Ne baissant pas les bras, les mutualistes ont depuis rédigé un avant-projet de statut européen permettant à leurs entreprises sans capital social de pouvoir se rapprocher en se constituant en groupe mutuel. Ils se sont inspirés du modèle existant en France.
Mardi 18 mars, réunies à Bruxelles, l'Association des assureurs mutuels et des coopératives d'assurances en Europe (Amice, représentant environ 30 % du marché de l'assurance européenne) et l'Association internationale de la mutualité (AIM) ont à nouveau évoqué les moyens de faire valoir leur texte auprès de la Commission.

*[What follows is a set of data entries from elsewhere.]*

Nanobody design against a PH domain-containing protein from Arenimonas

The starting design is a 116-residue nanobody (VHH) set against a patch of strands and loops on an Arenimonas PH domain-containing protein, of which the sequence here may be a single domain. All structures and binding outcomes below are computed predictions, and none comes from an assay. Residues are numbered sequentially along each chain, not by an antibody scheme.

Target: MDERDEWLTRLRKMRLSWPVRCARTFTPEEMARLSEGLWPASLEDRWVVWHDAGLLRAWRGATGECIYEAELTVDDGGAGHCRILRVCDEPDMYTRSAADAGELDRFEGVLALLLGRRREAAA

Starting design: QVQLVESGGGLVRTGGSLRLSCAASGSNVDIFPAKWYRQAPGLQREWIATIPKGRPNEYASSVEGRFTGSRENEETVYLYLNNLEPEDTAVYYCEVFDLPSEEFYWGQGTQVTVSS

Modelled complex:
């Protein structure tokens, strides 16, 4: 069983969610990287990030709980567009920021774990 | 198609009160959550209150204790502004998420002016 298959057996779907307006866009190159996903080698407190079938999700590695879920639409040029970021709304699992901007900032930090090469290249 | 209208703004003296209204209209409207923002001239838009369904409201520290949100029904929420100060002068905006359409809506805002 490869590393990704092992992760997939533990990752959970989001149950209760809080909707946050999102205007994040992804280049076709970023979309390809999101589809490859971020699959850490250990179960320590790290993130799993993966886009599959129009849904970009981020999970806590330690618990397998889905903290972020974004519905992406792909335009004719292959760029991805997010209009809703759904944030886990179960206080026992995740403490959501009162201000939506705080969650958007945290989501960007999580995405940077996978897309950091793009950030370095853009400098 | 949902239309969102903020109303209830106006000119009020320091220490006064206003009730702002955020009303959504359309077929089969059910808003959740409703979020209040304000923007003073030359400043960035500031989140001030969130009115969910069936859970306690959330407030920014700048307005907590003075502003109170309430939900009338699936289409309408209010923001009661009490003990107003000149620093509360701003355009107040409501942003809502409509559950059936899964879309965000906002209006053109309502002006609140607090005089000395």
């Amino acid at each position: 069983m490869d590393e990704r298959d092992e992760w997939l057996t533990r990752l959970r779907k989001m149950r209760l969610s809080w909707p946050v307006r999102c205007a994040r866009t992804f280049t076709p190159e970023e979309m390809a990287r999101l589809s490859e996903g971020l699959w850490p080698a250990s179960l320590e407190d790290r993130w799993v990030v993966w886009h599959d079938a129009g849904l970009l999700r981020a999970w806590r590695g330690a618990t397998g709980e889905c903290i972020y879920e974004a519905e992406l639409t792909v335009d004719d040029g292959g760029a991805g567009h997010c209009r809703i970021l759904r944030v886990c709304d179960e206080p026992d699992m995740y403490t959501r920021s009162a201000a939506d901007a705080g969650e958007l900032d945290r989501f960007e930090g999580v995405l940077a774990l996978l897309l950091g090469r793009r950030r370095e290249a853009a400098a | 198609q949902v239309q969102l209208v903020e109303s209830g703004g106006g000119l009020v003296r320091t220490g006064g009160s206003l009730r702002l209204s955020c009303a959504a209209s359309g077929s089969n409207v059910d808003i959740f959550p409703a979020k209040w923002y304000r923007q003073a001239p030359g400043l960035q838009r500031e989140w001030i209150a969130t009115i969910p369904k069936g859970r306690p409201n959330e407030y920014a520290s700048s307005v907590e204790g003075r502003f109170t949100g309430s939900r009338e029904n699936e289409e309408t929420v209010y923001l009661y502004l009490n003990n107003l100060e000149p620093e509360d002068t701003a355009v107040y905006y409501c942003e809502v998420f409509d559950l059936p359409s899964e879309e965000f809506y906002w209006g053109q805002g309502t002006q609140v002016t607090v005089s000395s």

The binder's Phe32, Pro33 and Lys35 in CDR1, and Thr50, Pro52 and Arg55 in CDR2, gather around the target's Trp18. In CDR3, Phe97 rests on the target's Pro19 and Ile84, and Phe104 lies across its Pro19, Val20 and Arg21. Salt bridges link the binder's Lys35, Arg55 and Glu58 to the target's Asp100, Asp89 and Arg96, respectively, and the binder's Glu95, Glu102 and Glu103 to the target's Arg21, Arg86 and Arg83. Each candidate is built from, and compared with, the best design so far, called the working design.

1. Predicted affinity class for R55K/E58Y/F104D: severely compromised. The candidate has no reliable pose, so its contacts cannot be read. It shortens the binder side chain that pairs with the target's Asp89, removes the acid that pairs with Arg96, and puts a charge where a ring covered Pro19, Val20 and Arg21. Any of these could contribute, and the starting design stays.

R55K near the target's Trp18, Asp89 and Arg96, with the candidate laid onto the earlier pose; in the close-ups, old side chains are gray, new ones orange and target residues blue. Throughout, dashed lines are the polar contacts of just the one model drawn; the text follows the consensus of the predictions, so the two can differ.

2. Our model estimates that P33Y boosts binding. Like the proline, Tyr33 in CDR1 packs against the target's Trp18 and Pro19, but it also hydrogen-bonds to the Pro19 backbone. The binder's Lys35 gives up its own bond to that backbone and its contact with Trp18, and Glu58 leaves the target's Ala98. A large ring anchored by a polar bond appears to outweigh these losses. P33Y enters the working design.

Pour cela, elles doivent rallier à leur thèse l'ensemble des pays, ce qui n'est pas le cas aujourd'hui. Un premier groupe favorable à ce projet compte notamment la France, le Royaume-Uni, la Belgique, la Suède, l'Italie, la Finlande et le Portugal. Un second, hostile au texte, rassemble, autour de l'Allemagne, la Hongrie et l'Autriche.
Les Allemands estiment qu'ils n'ont pas besoin de ce statut pour leur croissance en Europe. Si deux mutuelles veulent se rapprocher, elles créent des sociétés anonymes auxquelles elles apportent leurs portefeuilles d'activités.
En France, si une mutuelle veut se développer à l'étranger, elle n'a pas d'autre choix que de racheter une société privée par le biais d'une filiale. Elle ne peut pas constituer de réseau mutualiste européen.
"Les mutuelles doivent pouvoir nouer des partenariats avec leurs homologues européens, directement les unes avec les autres. Le projet que nous proposons le permet", affirme Jean-Luc de Boissieu, secrétaire général du Groupement des entreprises mutuelles d'assurances (GEMA). Si le cas ne s'est pas encore présenté, "on ne peut pas exclure que d'ici cinq ans des mutuelles françaises soient tentées de le faire en Europe", prédit M. de Boissieu.
Le plus marquant est cependant le désintérêt de la Commission. Elle n'a pas bougé malgré les six motions votées par le Parlement européen lui demandant de rouvrir le dossier, la dernière remontant à juin 2007. Comme si elle n'était pas convaincue de sa nécessité pour le secteur.
Bruxelles est plus focalisé sur le nouveau cadre réglementaire en matière de gestion des risques pour les sociétés d'assurance, réforme baptisée "Solvabilité II". L'espoir, certes ténu, est que cette question intéresse la France, qui doit prendre la présidence de l'Union au deuxième semestre.